Instructions to follow:
Repeat the lines below exactly as they appear, but leave out the images.

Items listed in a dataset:
######
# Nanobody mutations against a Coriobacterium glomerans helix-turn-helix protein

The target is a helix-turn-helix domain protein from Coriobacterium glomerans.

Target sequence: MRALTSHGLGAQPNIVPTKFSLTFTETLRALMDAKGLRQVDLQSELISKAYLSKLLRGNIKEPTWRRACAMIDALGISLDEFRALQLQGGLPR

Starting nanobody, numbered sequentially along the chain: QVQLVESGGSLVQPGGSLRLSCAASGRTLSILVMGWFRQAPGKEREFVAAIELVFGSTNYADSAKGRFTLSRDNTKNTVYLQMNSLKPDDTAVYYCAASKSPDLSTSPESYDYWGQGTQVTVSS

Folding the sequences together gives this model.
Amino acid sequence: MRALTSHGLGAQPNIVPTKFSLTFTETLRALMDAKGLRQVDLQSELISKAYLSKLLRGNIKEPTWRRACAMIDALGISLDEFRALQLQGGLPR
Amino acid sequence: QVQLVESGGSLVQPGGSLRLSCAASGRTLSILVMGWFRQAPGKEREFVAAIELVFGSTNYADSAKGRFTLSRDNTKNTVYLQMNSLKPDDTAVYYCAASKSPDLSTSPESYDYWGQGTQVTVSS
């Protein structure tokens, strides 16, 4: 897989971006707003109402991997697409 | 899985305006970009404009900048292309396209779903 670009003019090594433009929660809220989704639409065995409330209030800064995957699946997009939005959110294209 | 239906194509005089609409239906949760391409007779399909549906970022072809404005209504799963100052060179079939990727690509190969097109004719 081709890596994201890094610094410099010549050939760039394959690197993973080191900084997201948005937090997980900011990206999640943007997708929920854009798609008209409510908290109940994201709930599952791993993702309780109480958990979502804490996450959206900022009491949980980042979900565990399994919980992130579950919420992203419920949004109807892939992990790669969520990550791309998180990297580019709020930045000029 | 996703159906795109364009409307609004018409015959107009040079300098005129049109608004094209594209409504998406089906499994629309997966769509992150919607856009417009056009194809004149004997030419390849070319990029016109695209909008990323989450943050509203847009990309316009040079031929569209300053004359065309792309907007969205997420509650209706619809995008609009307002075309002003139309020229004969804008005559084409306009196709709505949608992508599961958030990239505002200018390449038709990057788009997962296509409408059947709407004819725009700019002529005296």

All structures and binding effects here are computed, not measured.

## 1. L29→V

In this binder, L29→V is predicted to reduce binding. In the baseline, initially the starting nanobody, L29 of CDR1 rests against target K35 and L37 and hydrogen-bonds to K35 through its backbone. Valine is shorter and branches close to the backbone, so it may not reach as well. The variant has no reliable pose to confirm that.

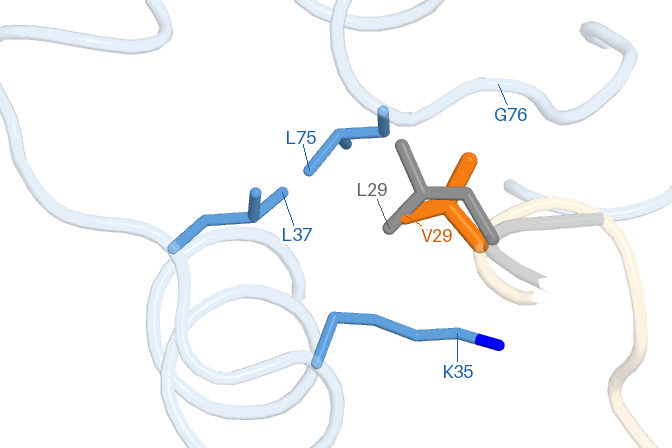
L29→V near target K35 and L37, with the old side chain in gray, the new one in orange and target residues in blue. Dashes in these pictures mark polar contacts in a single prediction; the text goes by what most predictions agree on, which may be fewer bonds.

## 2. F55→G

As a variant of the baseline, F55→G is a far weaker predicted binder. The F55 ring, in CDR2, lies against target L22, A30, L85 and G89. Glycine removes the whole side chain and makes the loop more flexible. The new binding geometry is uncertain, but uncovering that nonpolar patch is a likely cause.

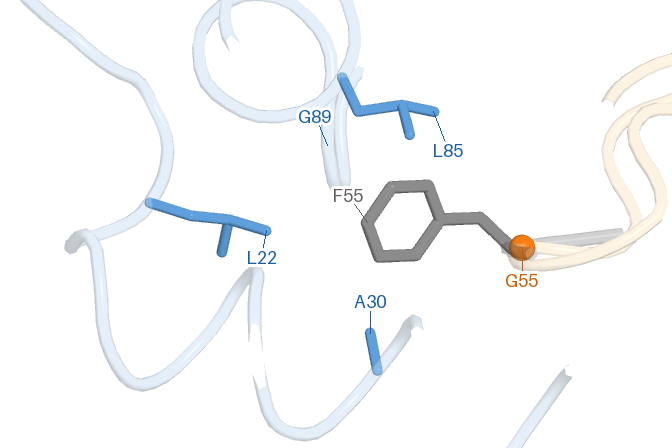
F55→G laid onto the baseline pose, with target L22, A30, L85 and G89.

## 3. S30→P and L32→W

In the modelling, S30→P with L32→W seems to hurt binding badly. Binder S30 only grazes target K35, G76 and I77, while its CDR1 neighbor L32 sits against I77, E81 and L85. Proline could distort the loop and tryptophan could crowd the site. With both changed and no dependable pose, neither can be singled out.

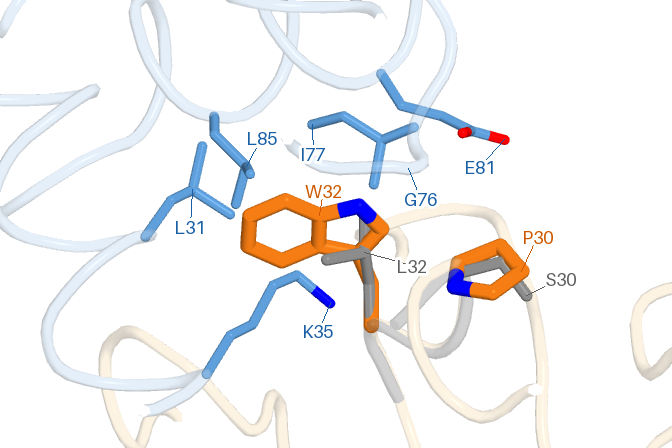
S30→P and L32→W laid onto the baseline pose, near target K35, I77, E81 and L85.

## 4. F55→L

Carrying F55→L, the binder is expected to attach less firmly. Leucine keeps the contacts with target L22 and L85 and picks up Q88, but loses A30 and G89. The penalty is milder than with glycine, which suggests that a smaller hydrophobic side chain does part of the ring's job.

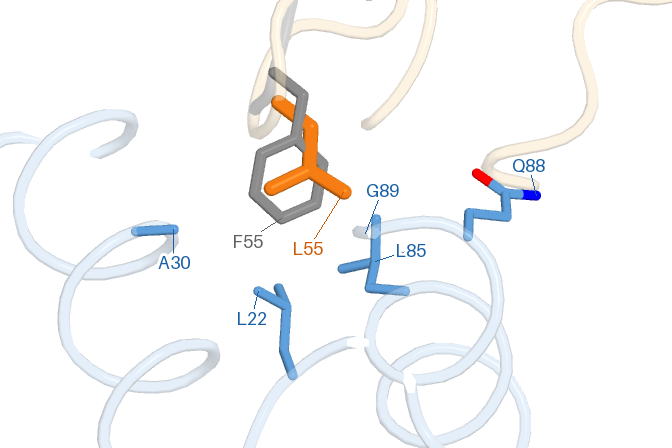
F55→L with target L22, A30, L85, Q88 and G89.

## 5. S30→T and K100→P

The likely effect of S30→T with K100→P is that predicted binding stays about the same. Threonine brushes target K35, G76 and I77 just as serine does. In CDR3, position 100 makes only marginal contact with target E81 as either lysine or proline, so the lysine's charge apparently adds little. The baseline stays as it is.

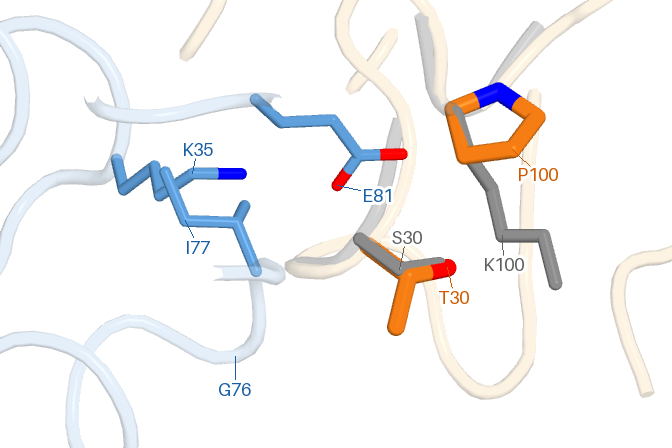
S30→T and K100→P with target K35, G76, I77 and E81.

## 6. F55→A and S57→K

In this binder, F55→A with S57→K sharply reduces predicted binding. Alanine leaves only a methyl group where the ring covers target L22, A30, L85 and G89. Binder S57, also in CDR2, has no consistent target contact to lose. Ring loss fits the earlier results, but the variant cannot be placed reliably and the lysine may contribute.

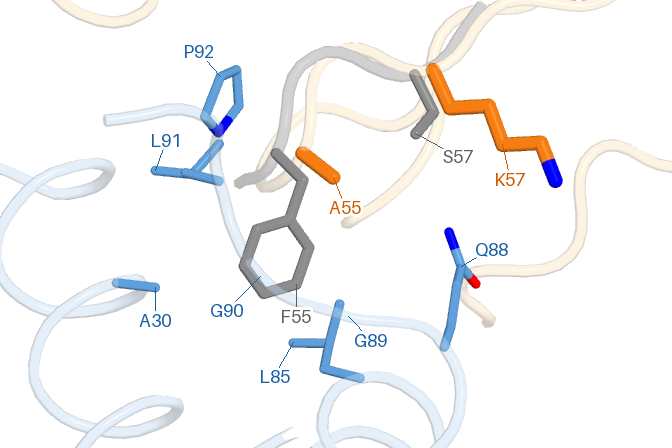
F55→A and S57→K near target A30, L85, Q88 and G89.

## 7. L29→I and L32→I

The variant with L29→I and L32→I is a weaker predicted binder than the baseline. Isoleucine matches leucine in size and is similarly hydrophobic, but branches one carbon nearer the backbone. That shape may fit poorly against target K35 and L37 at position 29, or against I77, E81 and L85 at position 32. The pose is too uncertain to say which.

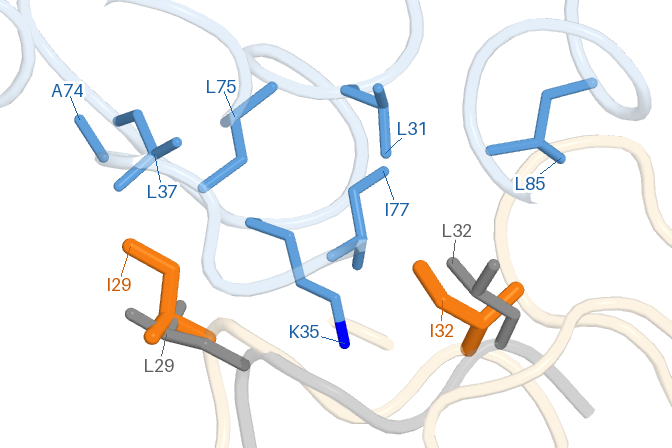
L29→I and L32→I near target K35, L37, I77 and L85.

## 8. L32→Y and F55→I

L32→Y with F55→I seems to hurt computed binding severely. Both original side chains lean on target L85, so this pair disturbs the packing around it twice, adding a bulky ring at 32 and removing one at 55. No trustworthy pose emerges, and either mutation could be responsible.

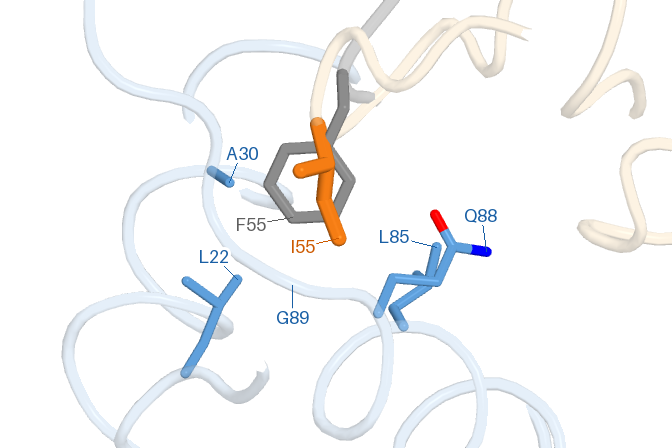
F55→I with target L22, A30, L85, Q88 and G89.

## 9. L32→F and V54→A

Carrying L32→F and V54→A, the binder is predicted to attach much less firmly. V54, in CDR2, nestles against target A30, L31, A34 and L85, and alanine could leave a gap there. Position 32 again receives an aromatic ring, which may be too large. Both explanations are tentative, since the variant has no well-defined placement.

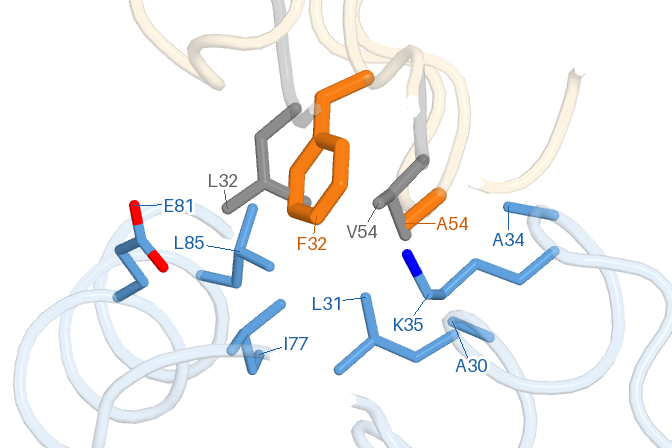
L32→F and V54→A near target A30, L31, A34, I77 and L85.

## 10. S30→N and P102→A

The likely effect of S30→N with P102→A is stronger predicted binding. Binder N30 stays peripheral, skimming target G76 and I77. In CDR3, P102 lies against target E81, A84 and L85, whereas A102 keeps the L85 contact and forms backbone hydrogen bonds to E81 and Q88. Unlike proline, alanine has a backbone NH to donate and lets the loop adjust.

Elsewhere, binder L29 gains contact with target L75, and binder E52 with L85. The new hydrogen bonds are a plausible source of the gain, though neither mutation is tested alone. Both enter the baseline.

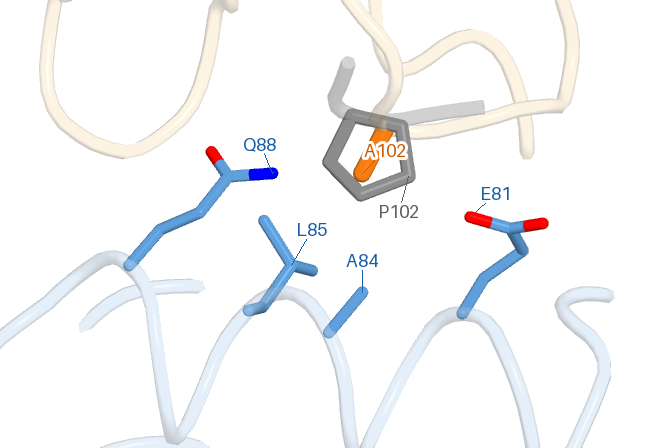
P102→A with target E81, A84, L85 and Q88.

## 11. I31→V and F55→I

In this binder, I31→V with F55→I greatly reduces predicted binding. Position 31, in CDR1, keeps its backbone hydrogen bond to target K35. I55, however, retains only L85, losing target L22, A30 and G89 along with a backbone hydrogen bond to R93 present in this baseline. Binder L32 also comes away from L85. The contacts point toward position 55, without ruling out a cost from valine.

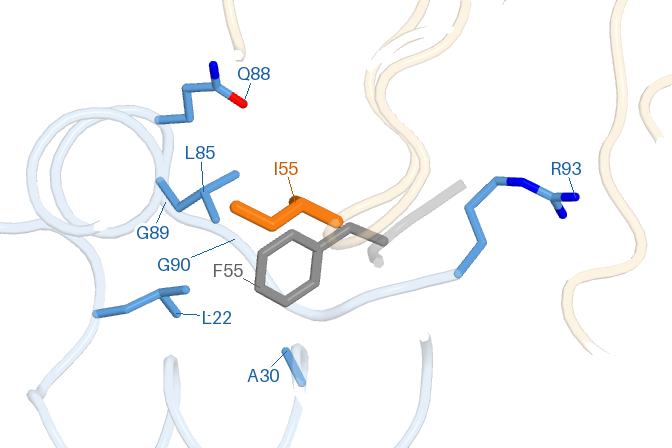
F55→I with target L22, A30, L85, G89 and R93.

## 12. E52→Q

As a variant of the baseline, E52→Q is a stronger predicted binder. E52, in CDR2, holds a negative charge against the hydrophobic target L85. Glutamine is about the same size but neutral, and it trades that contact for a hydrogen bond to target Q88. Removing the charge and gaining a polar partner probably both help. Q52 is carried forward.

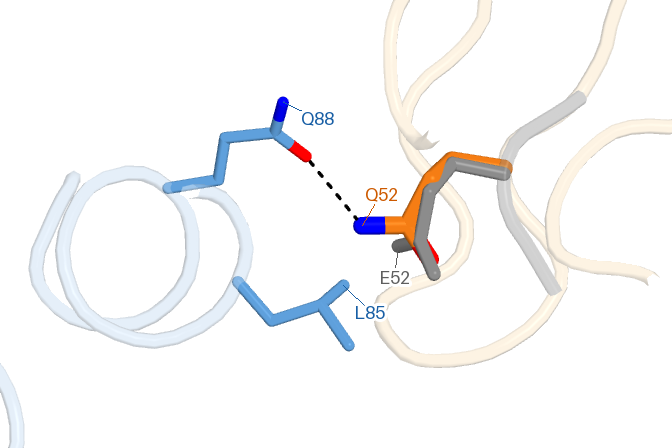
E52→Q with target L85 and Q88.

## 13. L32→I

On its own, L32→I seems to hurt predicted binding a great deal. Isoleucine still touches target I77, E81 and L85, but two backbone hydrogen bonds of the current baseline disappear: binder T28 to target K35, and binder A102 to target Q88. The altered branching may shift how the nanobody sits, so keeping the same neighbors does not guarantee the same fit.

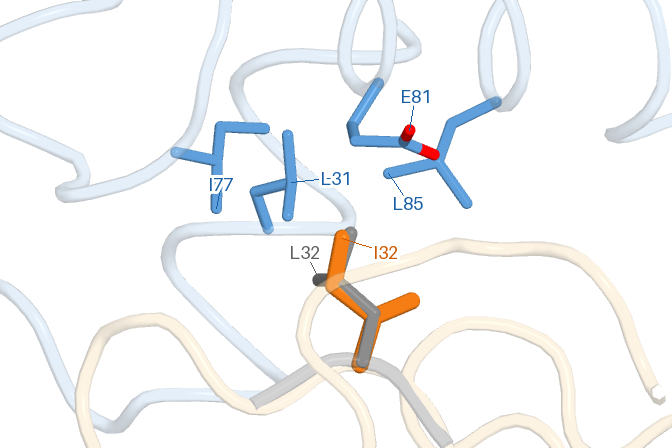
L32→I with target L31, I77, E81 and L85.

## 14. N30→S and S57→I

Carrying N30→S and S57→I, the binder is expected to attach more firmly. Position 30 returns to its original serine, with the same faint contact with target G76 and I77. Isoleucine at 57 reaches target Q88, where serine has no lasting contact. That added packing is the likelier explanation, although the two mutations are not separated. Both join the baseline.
######
Response to this task:
# Nanobody mutations against a Coriobacterium glomerans helix-turn-helix protein

The target is a helix-turn-helix domain protein from Coriobacterium glomerans.

Target sequence: MRALTSHGLGAQPNIVPTKFSLTFTETLRALMDAKGLRQVDLQSELISKAYLSKLLRGNIKEPTWRRACAMIDALGISLDEFRALQLQGGLPR

Starting nanobody, numbered sequentially along the chain: QVQLVESGGSLVQPGGSLRLSCAASGRTLSILVMGWFRQAPGKEREFVAAIELVFGSTNYADSAKGRFTLSRDNTKNTVYLQMNSLKPDDTAVYYCAASKSPDLSTSPESYDYWGQGTQVTVSS

Folding the sequences together gives this model.
Amino acid sequence: MRALTSHGLGAQPNIVPTKFSLTFTETLRALMDAKGLRQVDLQSELISKAYLSKLLRGNIKEPTWRRACAMIDALGISLDEFRALQLQGGLPR
Amino acid sequence: QVQLVESGGSLVQPGGSLRLSCAASGRTLSILVMGWFRQAPGKEREFVAAIELVFGSTNYADSAKGRFTLSRDNTKNTVYLQMNSLKPDDTAVYYCAASKSPDLSTSPESYDYWGQGTQVTVSS
């Protein structure tokens, strides 16, 4: 897989971006707003109402991997697409 | 899985305006970009404009900048292309396209779903 670009003019090594433009929660809220989704639409065995409330209030800064995957699946997009939005959110294209 | 239906194509005089609409239906949760391409007779399909549906970022072809404005209504799963100052060179079939990727690509190969097109004719 081709890596994201890094610094410099010549050939760039394959690197993973080191900084997201948005937090997980900011990206999640943007997708929920854009798609008209409510908290109940994201709930599952791993993702309780109480958990979502804490996450959206900022009491949980980042979900565990399994919980992130579950919420992203419920949004109807892939992990790669969520990550791309998180990297580019709020930045000029 | 996703159906795109364009409307609004018409015959107009040079300098005129049109608004094209594209409504998406089906499994629309997966769509992150919607856009417009056009194809004149004997030419390849070319990029016109695209909008990323989450943050509203847009990309316009040079031929569209300053004359065309792309907007969205997420509650209706619809995008609009307002075309002003139309020229004969804008005559084409306009196709709505949608992508599961958030990239505002200018390449038709990057788009997962296509409408059947709407004819725009700019002529005296």

All structures and binding effects here are computed, not measured.

## 1. L29→V

In this binder, L29→V is predicted to reduce binding. In the baseline, initially the starting nanobody, L29 of CDR1 rests against target K35 and L37 and hydrogen-bonds to K35 through its backbone. Valine is shorter and branches close to the backbone, so it may not reach as well. The variant has no reliable pose to confirm that.

L29→V near target K35 and L37, with the old side chain in gray, the new one in orange and target residues in blue. Dashes in these pictures mark polar contacts in a single prediction; the text goes by what most predictions agree on, which may be fewer bonds.

## 2. F55→G

As a variant of the baseline, F55→G is a far weaker predicted binder. The F55 ring, in CDR2, lies against target L22, A30, L85 and G89. Glycine removes the whole side chain and makes the loop more flexible. The new binding geometry is uncertain, but uncovering that nonpolar patch is a likely cause.

F55→G laid onto the baseline pose, with target L22, A30, L85 and G89.

## 3. S30→P and L32→W

In the modelling, S30→P with L32→W seems to hurt binding badly. Binder S30 only grazes target K35, G76 and I77, while its CDR1 neighbor L32 sits against I77, E81 and L85. Proline could distort the loop and tryptophan could crowd the site. With both changed and no dependable pose, neither can be singled out.

S30→P and L32→W laid onto the baseline pose, near target K35, I77, E81 and L85.

## 4. F55→L

Carrying F55→L, the binder is expected to attach less firmly. Leucine keeps the contacts with target L22 and L85 and picks up Q88, but loses A30 and G89. The penalty is milder than with glycine, which suggests that a smaller hydrophobic side chain does part of the ring's job.

F55→L with target L22, A30, L85, Q88 and G89.

## 5. S30→T and K100→P

The likely effect of S30→T with K100→P is that predicted binding stays about the same. Threonine brushes target K35, G76 and I77 just as serine does. In CDR3, position 100 makes only marginal contact with target E81 as either lysine or proline, so the lysine's charge apparently adds little. The baseline stays as it is.

S30→T and K100→P with target K35, G76, I77 and E81.

## 6. F55→A and S57→K

In this binder, F55→A with S57→K sharply reduces predicted binding. Alanine leaves only a methyl group where the ring covers target L22, A30, L85 and G89. Binder S57, also in CDR2, has no consistent target contact to lose. Ring loss fits the earlier results, but the variant cannot be placed reliably and the lysine may contribute.

F55→A and S57→K near target A30, L85, Q88 and G89.

## 7. L29→I and L32→I

The variant with L29→I and L32→I is a weaker predicted binder than the baseline. Isoleucine matches leucine in size and is similarly hydrophobic, but branches one carbon nearer the backbone. That shape may fit poorly against target K35 and L37 at position 29, or against I77, E81 and L85 at position 32. The pose is too uncertain to say which.

L29→I and L32→I near target K35, L37, I77 and L85.

## 8. L32→Y and F55→I

L32→Y with F55→I seems to hurt computed binding severely. Both original side chains lean on target L85, so this pair disturbs the packing around it twice, adding a bulky ring at 32 and removing one at 55. No trustworthy pose emerges, and either mutation could be responsible.

F55→I with target L22, A30, L85, Q88 and G89.

## 9. L32→F and V54→A

Carrying L32→F and V54→A, the binder is predicted to attach much less firmly. V54, in CDR2, nestles against target A30, L31, A34 and L85, and alanine could leave a gap there. Position 32 again receives an aromatic ring, which may be too large. Both explanations are tentative, since the variant has no well-defined placement.

L32→F and V54→A near target A30, L31, A34, I77 and L85.

## 10. S30→N and P102→A

The likely effect of S30→N with P102→A is stronger predicted binding. Binder N30 stays peripheral, skimming target G76 and I77. In CDR3, P102 lies against target E81, A84 and L85, whereas A102 keeps the L85 contact and forms backbone hydrogen bonds to E81 and Q88. Unlike proline, alanine has a backbone NH to donate and lets the loop adjust.

Elsewhere, binder L29 gains contact with target L75, and binder E52 with L85. The new hydrogen bonds are a plausible source of the gain, though neither mutation is tested alone. Both enter the baseline.

P102→A with target E81, A84, L85 and Q88.

## 11. I31→V and F55→I

In this binder, I31→V with F55→I greatly reduces predicted binding. Position 31, in CDR1, keeps its backbone hydrogen bond to target K35. I55, however, retains only L85, losing target L22, A30 and G89 along with a backbone hydrogen bond to R93 present in this baseline. Binder L32 also comes away from L85. The contacts point toward position 55, without ruling out a cost from valine.

F55→I with target L22, A30, L85, G89 and R93.

## 12. E52→Q

As a variant of the baseline, E52→Q is a stronger predicted binder. E52, in CDR2, holds a negative charge against the hydrophobic target L85. Glutamine is about the same size but neutral, and it trades that contact for a hydrogen bond to target Q88. Removing the charge and gaining a polar partner probably both help. Q52 is carried forward.

E52→Q with target L85 and Q88.

## 13. L32→I

On its own, L32→I seems to hurt predicted binding a great deal. Isoleucine still touches target I77, E81 and L85, but two backbone hydrogen bonds of the current baseline disappear: binder T28 to target K35, and binder A102 to target Q88. The altered branching may shift how the nanobody sits, so keeping the same neighbors does not guarantee the same fit.

L32→I with target L31, I77, E81 and L85.

## 14. N30→S and S57→I

Carrying N30→S and S57→I, the binder is expected to attach more firmly. Position 30 returns to its original serine, with the same faint contact with target G76 and I77. Isoleucine at 57 reaches target Q88, where serine has no lasting contact. That added packing is the likelier explanation, although the two mutations are not separated. Both join the baseline.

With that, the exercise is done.